What makes it less socially acceptable than any other activity?

The reason why i ask, when i was at school back in the late 90's, if you claimed to play computer games you were branded as a nerd and exiled. Up until the early 2003+ era, i feel that claiming to be a gamer was a social suicide, but now a days i feel its more acceptable.

But yet, people still speak in hush's when they talk about being a gamer to "non" friends. A lot of people at my work for example play WoW and will only talk in private about it, rather then in a group.
 
Depends who you tell really, and how you say it, and how you look, I guess. All factors into how people perceive you really.

So if we go by that, how would you judge the following:

30's man, dressed casual and fashionably, lives alone and works a normal job.

40's man, dressed very casual and not fashionably, lives with wife and 2 kids and works a normal job.

50's man, dressed old, retired with wife and kids in there early 20s.
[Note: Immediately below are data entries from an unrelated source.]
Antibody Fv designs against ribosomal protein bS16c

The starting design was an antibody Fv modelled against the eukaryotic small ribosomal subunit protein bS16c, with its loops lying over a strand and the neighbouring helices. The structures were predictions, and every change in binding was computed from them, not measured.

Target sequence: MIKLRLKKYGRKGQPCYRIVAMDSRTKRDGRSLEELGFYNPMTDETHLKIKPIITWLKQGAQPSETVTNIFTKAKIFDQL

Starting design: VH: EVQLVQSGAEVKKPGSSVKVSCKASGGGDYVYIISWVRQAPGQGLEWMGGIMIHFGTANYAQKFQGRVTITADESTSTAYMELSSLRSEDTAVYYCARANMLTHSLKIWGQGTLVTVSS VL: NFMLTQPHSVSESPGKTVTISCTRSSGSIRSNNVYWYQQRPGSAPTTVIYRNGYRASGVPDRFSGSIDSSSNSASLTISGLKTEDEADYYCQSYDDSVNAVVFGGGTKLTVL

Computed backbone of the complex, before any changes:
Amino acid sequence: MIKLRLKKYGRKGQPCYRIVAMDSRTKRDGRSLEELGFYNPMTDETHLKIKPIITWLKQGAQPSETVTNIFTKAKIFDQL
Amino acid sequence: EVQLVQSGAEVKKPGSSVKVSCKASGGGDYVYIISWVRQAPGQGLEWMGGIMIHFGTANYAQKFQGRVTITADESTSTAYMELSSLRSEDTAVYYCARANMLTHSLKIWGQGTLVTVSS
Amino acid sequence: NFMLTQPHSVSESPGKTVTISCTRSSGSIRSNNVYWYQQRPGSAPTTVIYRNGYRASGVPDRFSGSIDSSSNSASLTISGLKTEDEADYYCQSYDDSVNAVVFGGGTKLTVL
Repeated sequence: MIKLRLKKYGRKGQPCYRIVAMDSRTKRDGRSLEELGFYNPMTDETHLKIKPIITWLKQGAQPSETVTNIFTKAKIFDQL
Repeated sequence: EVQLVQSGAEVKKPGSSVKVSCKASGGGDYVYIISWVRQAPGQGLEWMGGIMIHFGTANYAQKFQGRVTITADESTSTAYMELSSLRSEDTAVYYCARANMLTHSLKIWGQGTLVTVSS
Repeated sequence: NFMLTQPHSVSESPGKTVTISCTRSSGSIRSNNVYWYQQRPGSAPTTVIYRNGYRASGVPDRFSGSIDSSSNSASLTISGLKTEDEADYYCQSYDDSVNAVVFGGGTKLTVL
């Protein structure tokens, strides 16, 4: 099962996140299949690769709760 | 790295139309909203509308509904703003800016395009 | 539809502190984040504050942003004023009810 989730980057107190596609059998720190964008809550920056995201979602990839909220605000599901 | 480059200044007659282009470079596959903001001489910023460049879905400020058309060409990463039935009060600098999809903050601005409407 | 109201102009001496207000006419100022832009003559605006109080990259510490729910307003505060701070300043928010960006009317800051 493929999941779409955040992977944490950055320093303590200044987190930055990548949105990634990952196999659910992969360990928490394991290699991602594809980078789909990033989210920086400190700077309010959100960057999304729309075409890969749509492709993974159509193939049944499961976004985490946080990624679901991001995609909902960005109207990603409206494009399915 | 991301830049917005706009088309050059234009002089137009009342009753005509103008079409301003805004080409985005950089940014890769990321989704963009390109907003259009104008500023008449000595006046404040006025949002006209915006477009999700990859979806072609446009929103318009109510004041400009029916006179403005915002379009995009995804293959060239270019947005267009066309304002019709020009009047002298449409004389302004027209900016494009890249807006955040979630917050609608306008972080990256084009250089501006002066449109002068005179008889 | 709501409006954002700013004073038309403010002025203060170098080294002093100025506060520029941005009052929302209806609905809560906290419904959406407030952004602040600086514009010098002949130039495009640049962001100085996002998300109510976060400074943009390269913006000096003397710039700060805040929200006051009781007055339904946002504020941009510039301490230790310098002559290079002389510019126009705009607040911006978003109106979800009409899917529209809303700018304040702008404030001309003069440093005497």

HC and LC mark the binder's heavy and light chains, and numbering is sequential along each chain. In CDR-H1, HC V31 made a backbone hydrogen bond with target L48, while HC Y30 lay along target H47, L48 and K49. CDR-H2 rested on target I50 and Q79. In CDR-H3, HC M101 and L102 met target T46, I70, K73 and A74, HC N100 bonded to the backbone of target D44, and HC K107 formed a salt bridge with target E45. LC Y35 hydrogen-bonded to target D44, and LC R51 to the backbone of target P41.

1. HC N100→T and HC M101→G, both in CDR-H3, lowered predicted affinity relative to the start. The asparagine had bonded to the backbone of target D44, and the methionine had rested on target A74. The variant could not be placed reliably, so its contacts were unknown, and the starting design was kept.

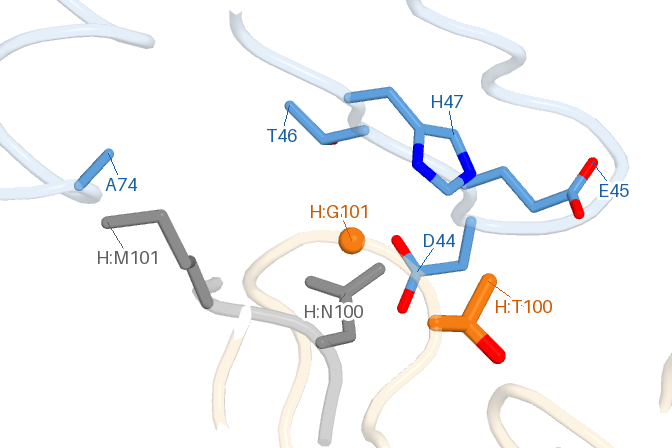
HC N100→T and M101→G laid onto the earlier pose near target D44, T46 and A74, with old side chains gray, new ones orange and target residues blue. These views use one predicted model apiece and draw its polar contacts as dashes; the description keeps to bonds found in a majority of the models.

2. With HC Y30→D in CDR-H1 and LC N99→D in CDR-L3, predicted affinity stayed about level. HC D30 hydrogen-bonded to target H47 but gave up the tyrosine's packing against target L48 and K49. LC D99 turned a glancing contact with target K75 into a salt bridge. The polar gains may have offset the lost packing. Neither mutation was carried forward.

(not trying to pick an argument here)
 
I have yet to find a game, even some of the best RPGs, that has the depth of even a decent novel or well scripted film. The industry as a whole is only now starting to take the "writer" role seriously and has some serious catching up to do. Take Dragon Age as an example, a far too cliched plot with some absolutely terrible dialogue in parts and it is one of the better written games on the market currently!

But book writers have had generations to perfect there art along with films, gaming has only been around "properly" since 2000
 
With the latter example, I think it's pretty odd that somebody can be bothered to invest such a large amount of time in something so isolated and unproductive.

But isnt progressing and completing a game a productive thing for a gamer?

And such spending 100+ hour sin obilivion is the higher end of hardcore gaming.

Bare in mind computer games were single player before multi player.

You can easily spend 100+ hours in some PC games on your own, but that might not be in 1 sitting and over many many sittings.
 
Typical nerd response.
They're both nerd games is my point, where people powerlevel and take it really seriously. It's a true depiction of nerd gaming.

But is WoW gaming any different then clan gaming in FPS's?

Both genres sit on ventrilo type applications barking orders and working as a team, surely you cant say one is better then the other when both are technically the same?